Given contemporary interest in Islam, compelled by the astounding violence perpetrated in its name, the author considers what two historians of philosophy, Étienne Gilson and Rémi Brague, writing a generation apart, have to say about medieval Arabic philosophy and the relevance of its study to our own day.
This paper is a review of the book: Rémi Brague, Des vérités devenues folles (Paris: Salvator, 2019). The book is a collection of Brague’s lectures that cover virtue and values, anthropology, nature and creation, and the family and culture. The author highlights that Brague (1) calls his readers back to the profound insights of the medieval mind, and (2) helps them see that their noble and urgent task consists in handing on a living tradition to the next generation and beyond.
The author traces the thought of George Santayana, Brad S. Gregory, Pierre Manent, and Rémi Brague, who addressed the transformation of the West into its modern present. They all show that by being cut off from its cultural and political inheritance in modern times, Western Civilization presently finds itself in a burning need of recovering its identity. To save its identity, the West is to challenge the errors of modernity.

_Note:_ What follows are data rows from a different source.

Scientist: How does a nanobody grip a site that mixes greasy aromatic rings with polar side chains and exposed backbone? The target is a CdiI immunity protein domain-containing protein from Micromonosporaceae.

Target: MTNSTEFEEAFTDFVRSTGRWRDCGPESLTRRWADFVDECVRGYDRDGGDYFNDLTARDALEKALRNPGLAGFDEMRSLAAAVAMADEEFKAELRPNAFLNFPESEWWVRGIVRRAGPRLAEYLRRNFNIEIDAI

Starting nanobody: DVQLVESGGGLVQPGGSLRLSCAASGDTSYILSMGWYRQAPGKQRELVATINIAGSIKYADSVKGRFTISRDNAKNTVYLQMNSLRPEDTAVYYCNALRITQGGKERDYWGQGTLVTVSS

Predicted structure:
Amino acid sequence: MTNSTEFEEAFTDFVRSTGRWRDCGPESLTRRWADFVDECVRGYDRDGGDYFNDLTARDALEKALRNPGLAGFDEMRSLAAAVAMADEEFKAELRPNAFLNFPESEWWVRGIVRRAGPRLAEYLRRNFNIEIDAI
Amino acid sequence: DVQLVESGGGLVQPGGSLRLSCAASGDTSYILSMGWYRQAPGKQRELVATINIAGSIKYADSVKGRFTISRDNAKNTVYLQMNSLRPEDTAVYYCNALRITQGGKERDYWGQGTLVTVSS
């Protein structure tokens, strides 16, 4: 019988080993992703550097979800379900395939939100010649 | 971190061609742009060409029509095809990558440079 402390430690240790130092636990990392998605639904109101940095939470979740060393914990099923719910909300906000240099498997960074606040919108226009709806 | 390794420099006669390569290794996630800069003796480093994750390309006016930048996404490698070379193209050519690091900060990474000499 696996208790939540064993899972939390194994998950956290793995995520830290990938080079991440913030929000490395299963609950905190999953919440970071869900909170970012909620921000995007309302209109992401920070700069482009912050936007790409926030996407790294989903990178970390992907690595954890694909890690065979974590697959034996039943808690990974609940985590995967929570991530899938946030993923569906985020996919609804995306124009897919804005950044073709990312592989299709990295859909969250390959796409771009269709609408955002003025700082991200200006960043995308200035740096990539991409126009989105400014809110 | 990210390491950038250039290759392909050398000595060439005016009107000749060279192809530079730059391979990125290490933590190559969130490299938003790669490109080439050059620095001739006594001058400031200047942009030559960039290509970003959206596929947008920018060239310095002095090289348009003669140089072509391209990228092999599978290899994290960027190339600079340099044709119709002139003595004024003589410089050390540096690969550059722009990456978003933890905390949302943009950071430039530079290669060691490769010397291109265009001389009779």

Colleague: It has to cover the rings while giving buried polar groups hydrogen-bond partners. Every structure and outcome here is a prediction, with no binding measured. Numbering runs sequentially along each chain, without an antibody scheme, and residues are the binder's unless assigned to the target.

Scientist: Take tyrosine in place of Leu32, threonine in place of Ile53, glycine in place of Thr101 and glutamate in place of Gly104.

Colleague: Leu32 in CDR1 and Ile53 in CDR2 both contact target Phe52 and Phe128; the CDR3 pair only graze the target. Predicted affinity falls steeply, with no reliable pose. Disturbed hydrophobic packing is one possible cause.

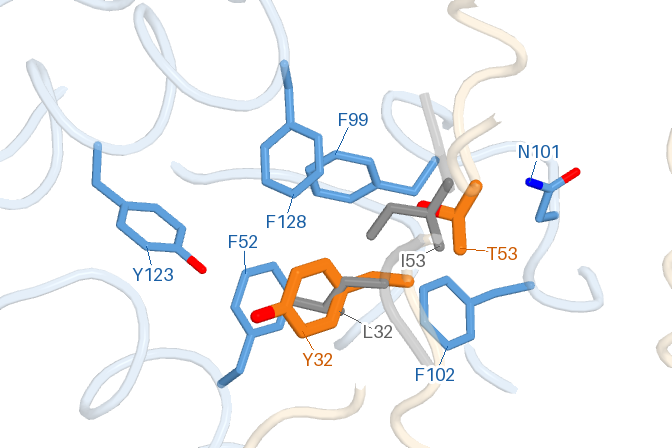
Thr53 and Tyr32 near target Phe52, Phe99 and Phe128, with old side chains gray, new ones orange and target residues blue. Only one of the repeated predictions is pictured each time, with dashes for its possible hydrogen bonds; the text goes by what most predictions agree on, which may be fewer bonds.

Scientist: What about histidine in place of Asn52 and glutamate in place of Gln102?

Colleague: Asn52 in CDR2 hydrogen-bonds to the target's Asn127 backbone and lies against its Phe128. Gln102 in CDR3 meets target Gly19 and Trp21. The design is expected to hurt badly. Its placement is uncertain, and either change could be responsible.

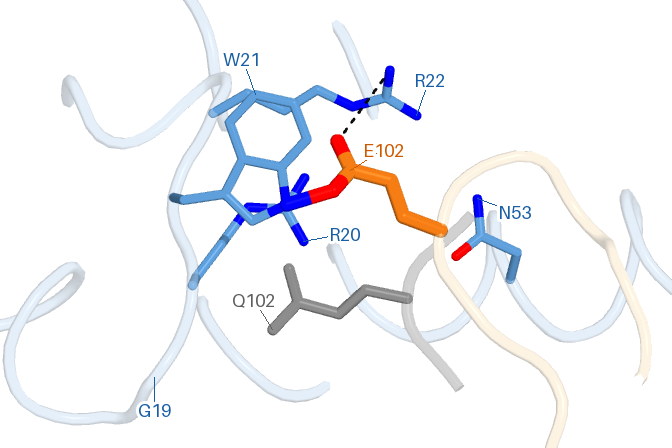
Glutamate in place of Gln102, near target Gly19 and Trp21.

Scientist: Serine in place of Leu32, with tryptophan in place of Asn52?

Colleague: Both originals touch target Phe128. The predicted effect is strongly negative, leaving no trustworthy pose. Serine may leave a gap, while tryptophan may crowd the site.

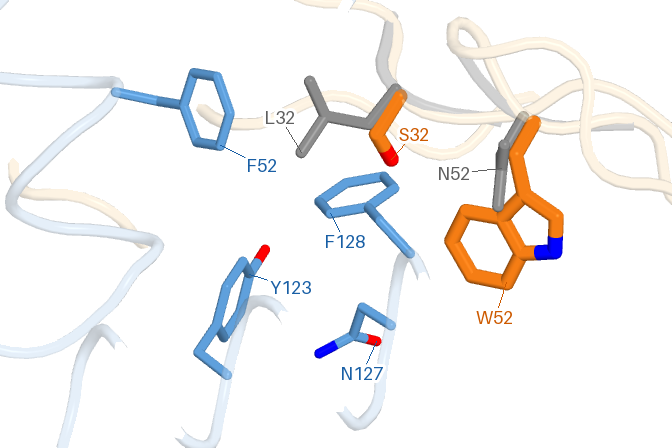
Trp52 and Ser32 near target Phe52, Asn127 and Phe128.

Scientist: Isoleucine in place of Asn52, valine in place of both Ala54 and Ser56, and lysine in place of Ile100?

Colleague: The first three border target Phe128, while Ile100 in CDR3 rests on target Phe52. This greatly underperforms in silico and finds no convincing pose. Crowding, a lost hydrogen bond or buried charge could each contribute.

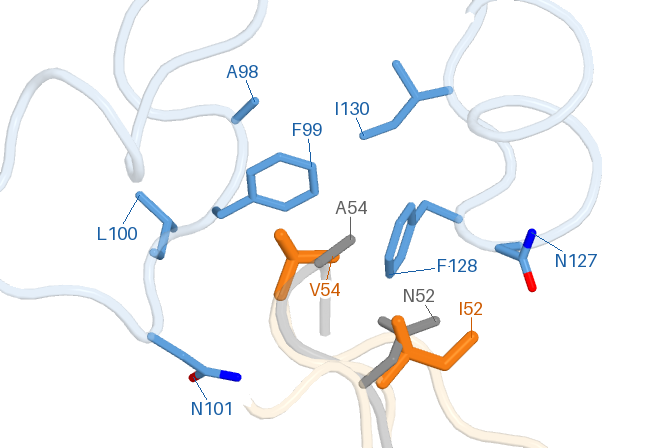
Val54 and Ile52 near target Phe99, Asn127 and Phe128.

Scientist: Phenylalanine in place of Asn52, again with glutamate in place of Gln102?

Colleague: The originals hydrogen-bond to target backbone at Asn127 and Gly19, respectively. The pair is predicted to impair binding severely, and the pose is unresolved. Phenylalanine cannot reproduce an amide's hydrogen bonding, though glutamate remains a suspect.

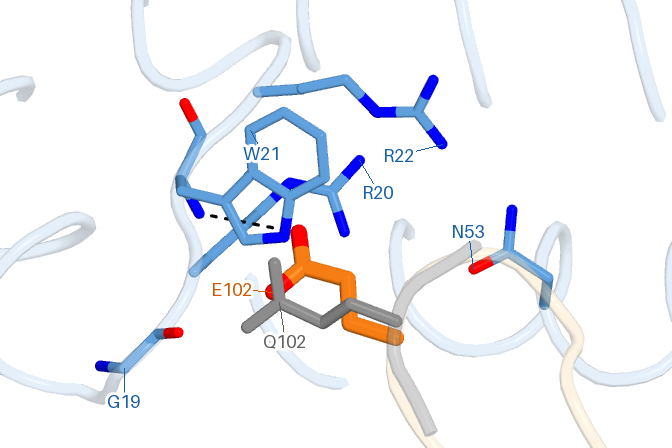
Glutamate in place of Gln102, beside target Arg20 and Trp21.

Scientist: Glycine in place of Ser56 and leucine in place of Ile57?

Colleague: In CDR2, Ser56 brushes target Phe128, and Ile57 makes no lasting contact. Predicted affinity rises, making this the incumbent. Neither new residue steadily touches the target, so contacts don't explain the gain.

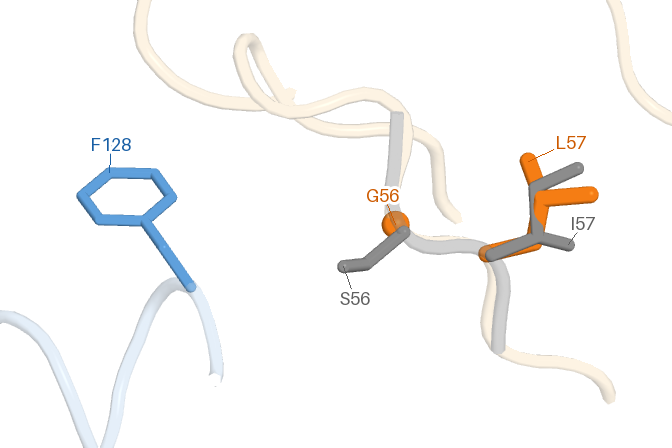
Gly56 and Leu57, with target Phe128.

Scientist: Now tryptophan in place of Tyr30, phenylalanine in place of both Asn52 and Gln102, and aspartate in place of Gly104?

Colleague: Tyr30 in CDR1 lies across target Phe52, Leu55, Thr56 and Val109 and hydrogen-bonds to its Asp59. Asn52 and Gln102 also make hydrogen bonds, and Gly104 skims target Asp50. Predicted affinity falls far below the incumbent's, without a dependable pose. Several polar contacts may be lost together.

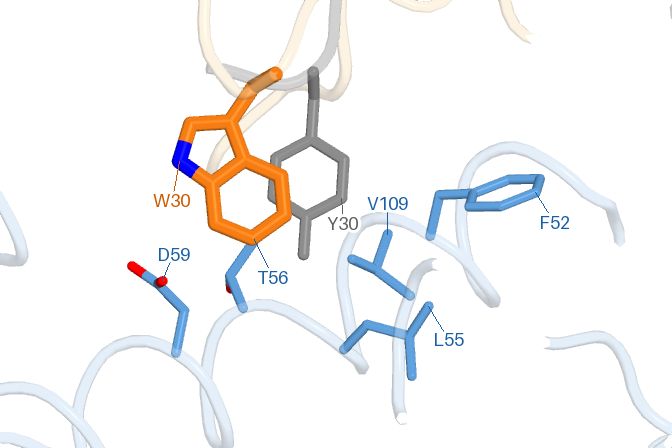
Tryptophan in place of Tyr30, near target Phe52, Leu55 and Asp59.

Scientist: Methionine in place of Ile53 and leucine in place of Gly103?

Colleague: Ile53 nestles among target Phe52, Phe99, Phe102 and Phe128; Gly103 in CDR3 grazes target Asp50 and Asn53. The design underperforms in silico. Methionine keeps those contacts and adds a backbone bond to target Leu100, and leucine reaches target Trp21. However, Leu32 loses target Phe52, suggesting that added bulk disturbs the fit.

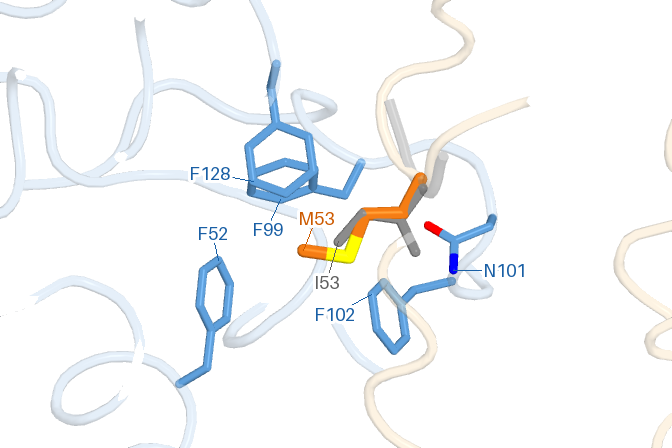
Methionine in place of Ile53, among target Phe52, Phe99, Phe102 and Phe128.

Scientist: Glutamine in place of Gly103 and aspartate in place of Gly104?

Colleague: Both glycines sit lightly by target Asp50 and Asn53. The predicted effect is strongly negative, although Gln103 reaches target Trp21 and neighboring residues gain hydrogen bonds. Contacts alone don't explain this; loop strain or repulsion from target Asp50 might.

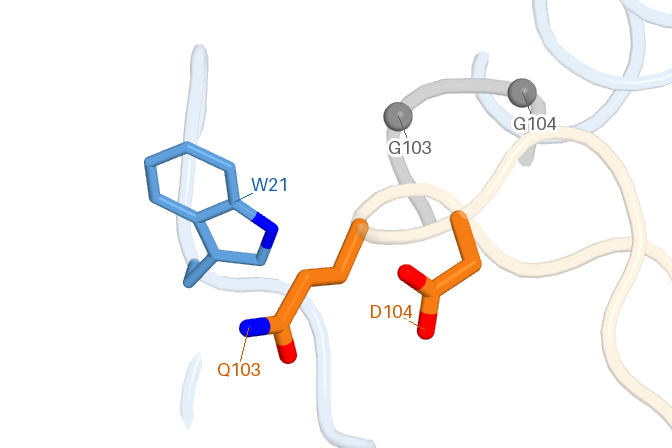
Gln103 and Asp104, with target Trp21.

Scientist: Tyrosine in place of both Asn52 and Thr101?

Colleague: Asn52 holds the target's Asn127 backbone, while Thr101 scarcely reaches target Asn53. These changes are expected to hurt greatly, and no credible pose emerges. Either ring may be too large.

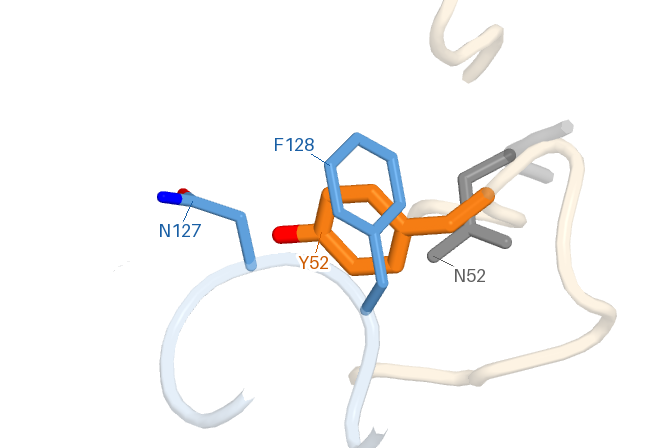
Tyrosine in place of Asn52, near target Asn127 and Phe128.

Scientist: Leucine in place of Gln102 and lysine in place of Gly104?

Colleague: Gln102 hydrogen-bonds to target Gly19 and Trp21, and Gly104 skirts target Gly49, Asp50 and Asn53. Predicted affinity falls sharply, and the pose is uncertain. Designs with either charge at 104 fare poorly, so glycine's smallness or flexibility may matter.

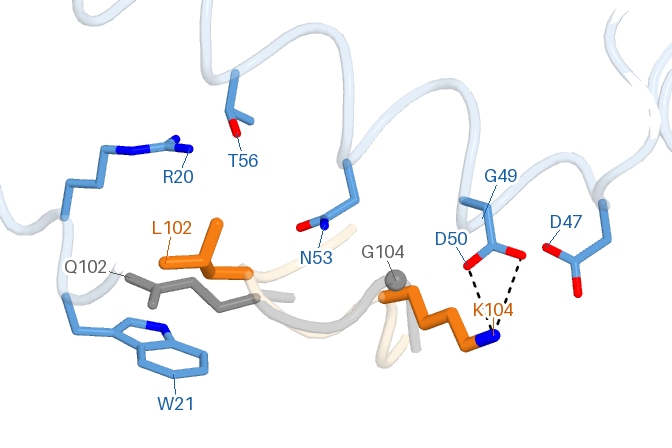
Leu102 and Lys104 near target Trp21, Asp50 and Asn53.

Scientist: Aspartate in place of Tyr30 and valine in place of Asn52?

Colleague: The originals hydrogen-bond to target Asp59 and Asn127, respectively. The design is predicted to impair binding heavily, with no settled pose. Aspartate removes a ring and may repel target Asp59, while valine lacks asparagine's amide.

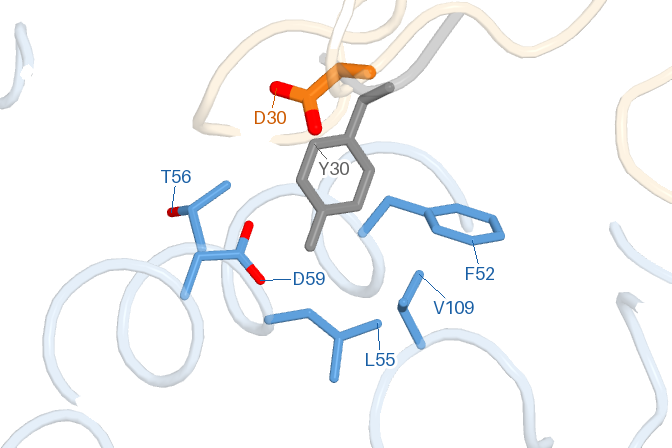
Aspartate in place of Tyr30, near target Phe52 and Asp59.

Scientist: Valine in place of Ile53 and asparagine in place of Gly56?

We used to have the example of Winston Churchill and Charles de Gaulle in the darkest hours of World War II, and the remarkable example of John Paul II who through his leadership of the Solidarity movement inspired hope not only in his own people but also for others in the Soviet bloc at the time. “The cultural task awaiting Europe,” to use a phrase of Rémi Brague, challenging though it may be, may in time find its voice in another Churchill or John Paul II. At present, with no remedy in sight, all we can do is to hope.